Rechtbank Midden-Nederland
Op 7 februari 2020 heeft de Rechtbank Midden-Nederland een beschikking gegeven in een zaak betreffende een rechterlijke machtiging tot opname en verblijf, ingediend door het Centrum Indicatiestelling Zorg (CIZ). Het verzoek was gericht op het verlenen van een machtiging voor de duur van zes maanden, zoals bedoeld in artikel 24 e.v. van de Wet zorg en dwang (Wzd). De betrokkene, geboren in 1943, woont op het moment van de procedure op een adres in Utrecht. De advocaat van de betrokkene, mr. M.C. Lugard-van Beijma, heeft geconcludeerd tot afwijzing van het verzoek, stellende dat de betrokkene in staat is voor zichzelf te zorgen en dat hij met hulp van zijn broer thuis kan blijven wonen.
Tijdens de mondelinge behandeling op 7 februari 2020 waren de betrokkene, zijn advocaat, een casemanager en een specialist ouderengeneeskunde aanwezig. De specialist heeft verklaard dat er zicht is op een plek voor de betrokkene, maar dat hij onvoldoende ziekte-inzicht heeft en weigert de benodigde zorg en medicatie. De casemanager heeft aangegeven dat pogingen om thuiszorg in te zetten niet zijn gelukt, omdat de betrokkene niet thuis was of de hulp weigerde.
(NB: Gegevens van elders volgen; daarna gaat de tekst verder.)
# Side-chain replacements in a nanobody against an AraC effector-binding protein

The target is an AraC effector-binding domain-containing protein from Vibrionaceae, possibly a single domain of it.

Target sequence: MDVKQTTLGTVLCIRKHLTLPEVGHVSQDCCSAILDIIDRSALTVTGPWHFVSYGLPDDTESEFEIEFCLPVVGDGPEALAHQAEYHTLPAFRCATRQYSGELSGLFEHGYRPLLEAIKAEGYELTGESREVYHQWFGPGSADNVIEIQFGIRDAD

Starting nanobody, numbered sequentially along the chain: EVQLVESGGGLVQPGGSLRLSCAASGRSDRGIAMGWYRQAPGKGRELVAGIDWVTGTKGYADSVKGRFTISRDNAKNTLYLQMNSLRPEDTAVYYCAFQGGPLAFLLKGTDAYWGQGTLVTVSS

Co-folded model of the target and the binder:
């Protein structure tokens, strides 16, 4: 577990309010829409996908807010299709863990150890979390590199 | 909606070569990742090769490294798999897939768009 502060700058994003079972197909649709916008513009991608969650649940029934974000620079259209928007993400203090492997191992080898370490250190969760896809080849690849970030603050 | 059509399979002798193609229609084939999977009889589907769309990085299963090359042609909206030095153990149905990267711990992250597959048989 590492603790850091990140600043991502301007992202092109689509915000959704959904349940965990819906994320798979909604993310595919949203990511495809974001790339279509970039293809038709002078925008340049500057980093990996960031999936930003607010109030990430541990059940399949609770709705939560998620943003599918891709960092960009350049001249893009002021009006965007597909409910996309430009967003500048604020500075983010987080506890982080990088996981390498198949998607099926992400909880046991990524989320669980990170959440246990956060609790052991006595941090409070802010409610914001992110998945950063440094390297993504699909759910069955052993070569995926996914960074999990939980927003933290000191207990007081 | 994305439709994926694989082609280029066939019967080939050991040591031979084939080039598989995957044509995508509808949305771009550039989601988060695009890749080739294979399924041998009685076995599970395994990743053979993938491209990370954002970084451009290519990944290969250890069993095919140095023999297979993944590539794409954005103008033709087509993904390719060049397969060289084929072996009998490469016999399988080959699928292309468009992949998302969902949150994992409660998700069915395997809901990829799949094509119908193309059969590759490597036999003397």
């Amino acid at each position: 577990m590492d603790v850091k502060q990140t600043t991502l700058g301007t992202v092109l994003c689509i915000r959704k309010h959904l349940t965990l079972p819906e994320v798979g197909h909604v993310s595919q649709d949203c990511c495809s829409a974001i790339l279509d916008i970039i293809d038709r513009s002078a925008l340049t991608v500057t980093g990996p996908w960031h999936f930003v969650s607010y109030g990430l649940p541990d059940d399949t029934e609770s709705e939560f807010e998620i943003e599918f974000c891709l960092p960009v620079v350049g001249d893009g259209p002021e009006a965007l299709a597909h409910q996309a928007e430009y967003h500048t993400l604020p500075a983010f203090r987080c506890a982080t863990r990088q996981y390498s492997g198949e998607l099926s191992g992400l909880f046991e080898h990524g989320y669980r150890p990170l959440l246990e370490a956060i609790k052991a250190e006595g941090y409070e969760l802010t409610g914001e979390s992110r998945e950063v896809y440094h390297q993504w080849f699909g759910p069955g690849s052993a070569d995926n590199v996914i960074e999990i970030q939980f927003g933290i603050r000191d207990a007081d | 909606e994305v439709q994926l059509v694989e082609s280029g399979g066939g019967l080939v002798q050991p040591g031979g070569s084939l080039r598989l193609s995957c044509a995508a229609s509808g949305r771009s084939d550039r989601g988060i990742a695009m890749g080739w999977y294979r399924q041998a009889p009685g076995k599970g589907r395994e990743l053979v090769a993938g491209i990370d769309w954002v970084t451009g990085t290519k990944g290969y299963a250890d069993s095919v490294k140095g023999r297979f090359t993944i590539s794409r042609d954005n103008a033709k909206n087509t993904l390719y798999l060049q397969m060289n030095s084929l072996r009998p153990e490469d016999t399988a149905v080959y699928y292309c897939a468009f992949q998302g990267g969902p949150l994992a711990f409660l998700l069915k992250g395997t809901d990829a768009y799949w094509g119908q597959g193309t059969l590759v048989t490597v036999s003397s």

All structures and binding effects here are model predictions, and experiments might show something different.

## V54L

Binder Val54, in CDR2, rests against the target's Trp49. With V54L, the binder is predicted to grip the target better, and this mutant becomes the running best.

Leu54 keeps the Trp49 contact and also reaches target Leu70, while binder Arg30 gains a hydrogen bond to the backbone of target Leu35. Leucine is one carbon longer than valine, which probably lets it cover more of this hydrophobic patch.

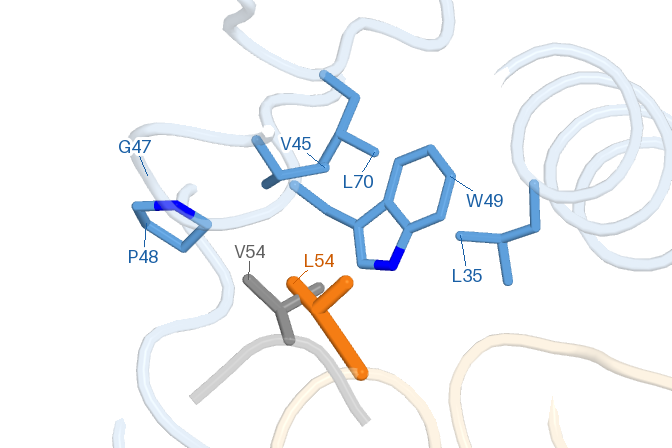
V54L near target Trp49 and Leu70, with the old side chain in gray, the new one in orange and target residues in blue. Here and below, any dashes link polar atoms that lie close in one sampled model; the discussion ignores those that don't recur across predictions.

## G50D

De rechtbank heeft vastgesteld dat de betrokkene lijdt aan een psychogeriatrische aandoening, te weten dementie, wat leidt tot ernstig nadeel. Dit nadeel omvat onder andere het niet innemen van medicatie, overbelasting van de broer als mantelzorger, en onvoldoende inname van voeding en vocht. De rechtbank concludeert dat opname en verblijf noodzakelijk zijn om het ernstig nadeel te voorkomen. De machtiging tot opname en verblijf is verleend voor de duur van zes maanden, tot en met 7 augustus 2020. De beslissing is mondeling gegeven en in het openbaar uitgesproken door mr. V.M.M. van Amstel, met D.B.T. Koster als griffier.